Patients discontinuing NTZ at two MS centers (n = 556) who switched to Mod DMT (n = 270) vs HET (n = 130) were assessed using propensity score (PS) weighting. PS model covariates included demographics and baseline clinical and MRI characteristics. All outcomes were reported as Mod DMT vs HET.
Of the patients included in the study, 48.6% switched to Mod DMT (dimethyl fumarate, n = 130; fingolimod, n = 140) vs 23.4% who switched to HET (ocrelizumab, n = 106; rituximab, n = 17; alemtuzumab, n = 7). Within the first 6 months post-NTZ, switchers to Mod DMT experienced comparable relapses (odds ratio [OR] = 1.36, 95% confidence interval [CI] [0.72-1.66], = 0.724), although they had increased MRI activity on treatment (OR = 2.59, 95% CI [1.09-3.57], = 0.037). By 24 months post-NTZ, there was no difference in the annualized relapse rate (OR = 1.44, 95% CI [0.69-1.59], = 0.334) or time to first clinical relapse (HR = 2.12, 95% CI [0.87-5.17], = 0.090), although switchers to Mod DMT had higher gadolinium-enhancing (GdE) lesions (OR = 3.62, 95% CI [1.56-5.21], = 0.005), earlier time to first GdE lesion (HR = 6.67, 95% CI [2.06-9.16], = 0.002), lower proportion with the absence of disease activity (OR = 0.41, 95% CI [0.21-0.71], = 0.004), and higher risk of disability progression on T25FW (OR = 1.83, 95% CI [1.06-3.02], = 0.043) and 9-HPT (OR = 1.81, 95% CI [1.05-3.56], = 0.044).
Patients switching from NTZ to Mod DMT vs HET were at relatively increased risk of disease activity within the first 6 months of NTZ withdrawal that was sustained at 24 months, yielding greater disability progression.
评估多发性硬化症(MS)患者从那他珠单抗(NTZ)转换为中等疗效(Mod)疾病修饰治疗(DMT)与高效治疗(HET)相比在现实世界中的相对有效性。

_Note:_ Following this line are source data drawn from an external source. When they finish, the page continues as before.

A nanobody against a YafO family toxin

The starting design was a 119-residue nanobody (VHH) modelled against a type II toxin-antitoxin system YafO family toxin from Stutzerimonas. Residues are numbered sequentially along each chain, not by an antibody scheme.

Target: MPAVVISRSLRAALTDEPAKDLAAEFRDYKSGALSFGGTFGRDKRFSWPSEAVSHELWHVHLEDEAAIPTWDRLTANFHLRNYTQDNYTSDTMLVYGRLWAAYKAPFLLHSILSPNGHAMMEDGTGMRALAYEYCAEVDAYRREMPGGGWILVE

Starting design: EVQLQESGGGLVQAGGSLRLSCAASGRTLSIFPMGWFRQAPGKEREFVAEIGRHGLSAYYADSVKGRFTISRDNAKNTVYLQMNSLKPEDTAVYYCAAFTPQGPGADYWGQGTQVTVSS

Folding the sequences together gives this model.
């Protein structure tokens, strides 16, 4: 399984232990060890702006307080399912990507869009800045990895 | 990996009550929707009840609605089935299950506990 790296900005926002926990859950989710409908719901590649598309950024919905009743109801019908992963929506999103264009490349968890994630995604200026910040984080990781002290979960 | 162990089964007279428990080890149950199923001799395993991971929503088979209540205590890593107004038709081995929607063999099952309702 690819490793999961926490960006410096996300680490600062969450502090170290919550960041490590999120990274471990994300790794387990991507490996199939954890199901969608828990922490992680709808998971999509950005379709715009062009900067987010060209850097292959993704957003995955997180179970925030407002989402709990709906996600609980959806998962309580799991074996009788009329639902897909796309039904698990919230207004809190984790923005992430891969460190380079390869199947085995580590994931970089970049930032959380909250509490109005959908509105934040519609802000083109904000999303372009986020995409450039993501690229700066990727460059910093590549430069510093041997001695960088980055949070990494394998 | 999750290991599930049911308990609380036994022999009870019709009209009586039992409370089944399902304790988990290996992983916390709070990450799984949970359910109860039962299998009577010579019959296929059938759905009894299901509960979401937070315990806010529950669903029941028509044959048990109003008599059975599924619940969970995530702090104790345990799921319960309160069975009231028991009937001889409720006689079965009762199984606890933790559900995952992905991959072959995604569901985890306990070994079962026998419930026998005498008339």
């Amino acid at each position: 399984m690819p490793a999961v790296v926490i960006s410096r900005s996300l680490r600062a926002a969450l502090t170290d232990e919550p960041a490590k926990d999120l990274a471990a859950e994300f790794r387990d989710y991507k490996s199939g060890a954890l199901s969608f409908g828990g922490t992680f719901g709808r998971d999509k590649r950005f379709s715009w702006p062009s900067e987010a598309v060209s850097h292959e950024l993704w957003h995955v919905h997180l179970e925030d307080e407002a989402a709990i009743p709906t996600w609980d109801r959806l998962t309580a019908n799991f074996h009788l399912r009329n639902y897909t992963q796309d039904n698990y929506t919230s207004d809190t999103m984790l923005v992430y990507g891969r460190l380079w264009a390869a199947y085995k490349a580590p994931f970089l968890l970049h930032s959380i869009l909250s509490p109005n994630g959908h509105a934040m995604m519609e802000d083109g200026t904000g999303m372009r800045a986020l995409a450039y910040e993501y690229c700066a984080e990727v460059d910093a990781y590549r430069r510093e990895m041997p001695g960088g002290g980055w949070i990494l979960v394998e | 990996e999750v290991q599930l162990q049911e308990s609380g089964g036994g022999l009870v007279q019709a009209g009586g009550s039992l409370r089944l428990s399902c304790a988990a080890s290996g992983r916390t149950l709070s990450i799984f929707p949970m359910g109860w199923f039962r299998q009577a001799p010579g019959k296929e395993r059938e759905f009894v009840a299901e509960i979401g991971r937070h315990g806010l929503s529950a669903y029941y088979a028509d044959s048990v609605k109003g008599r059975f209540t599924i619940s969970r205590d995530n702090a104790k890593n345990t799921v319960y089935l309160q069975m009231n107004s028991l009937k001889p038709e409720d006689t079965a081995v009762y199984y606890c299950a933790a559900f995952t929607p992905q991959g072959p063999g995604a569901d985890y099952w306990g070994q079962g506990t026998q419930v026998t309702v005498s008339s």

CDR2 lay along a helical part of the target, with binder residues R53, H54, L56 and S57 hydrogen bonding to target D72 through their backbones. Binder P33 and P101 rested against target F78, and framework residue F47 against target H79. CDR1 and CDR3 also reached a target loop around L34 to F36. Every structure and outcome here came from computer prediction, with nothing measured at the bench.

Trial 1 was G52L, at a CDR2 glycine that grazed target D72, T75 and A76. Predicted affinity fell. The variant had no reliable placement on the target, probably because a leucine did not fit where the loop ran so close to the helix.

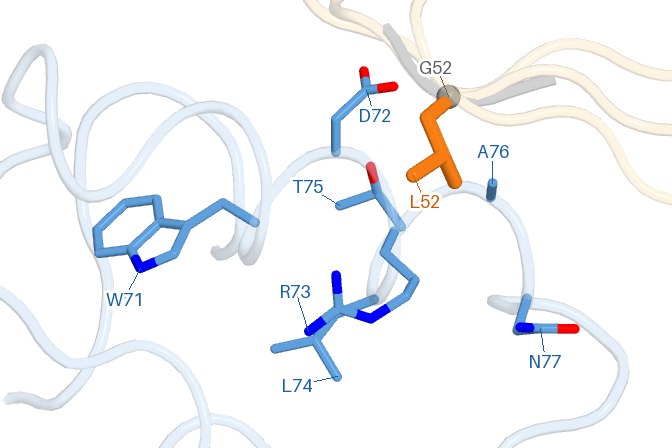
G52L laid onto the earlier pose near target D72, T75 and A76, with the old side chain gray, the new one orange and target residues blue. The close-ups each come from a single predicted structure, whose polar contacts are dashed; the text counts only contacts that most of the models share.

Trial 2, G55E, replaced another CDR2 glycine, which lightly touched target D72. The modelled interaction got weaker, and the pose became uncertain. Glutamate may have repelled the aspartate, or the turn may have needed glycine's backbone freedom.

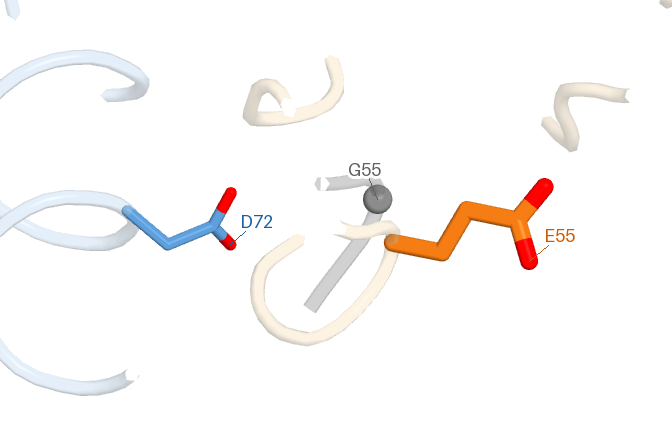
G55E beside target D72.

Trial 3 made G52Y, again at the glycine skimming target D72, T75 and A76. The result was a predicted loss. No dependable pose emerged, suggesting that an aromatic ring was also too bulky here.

在两个MS中心停用NTZ的患者(n = 556)中,使用倾向评分(PS)加权评估转换为Mod DMT(n = 270)与HET(n = 130)的患者。PS模型协变量包括人口统计学以及基线临床和MRI特征。所有结果均报告为Mod DMT与HET的比较。
在纳入研究的患者中,48.6%转换为Mod DMT(富马酸二甲酯,n = 130;芬戈莫德,n = 140),而23.4%转换为HET(奥瑞珠单抗,n = 106;利妥昔单抗,n = 17;阿仑单抗,n = 7)。在停用NTZ后的前6个月内,转换为Mod DMT的患者经历了相当的复发(优势比[OR]=1.36,95%置信区间[CI][0.72 - 1.66],P = 0.724),尽管他们在治疗期间MRI活动增加(OR = 2.59,95%CI[1.09 - 3.57],P = 0.037)。到停用NTZ后24个月时,年化复发率(OR = 1.44,95%CI[0.69 - 1.59],P = 0.334)或首次临床复发时间(风险比[HR]=2.12,95%CI[0.87 - 5.17],P = 0.090)没有差异,尽管转换为Mod DMT的患者钆增强(GdE)病灶更多(OR = 3.62,95%CI[1.56 - 5.21],P = 0.005),首次GdE病灶出现时间更早(HR = 6.67,95%CI[2.06 - 9.16],P = 0.002),无疾病活动的比例更低(OR = 0.41,95%CI[0.21 - 0.71],P = 0.004),并且在T25FW(OR = 1.83,95%CI[1.06 - 3.02],P = 0.043)和9-HPT(OR = 1.81,95%CI[1.05 - 3.56],P = 0.044)上残疾进展风险更高。
从NTZ转换为Mod DMT与HET的患者在停用NTZ的前6个月内疾病活动风险相对增加,并持续至24个月,导致更大的残疾进展。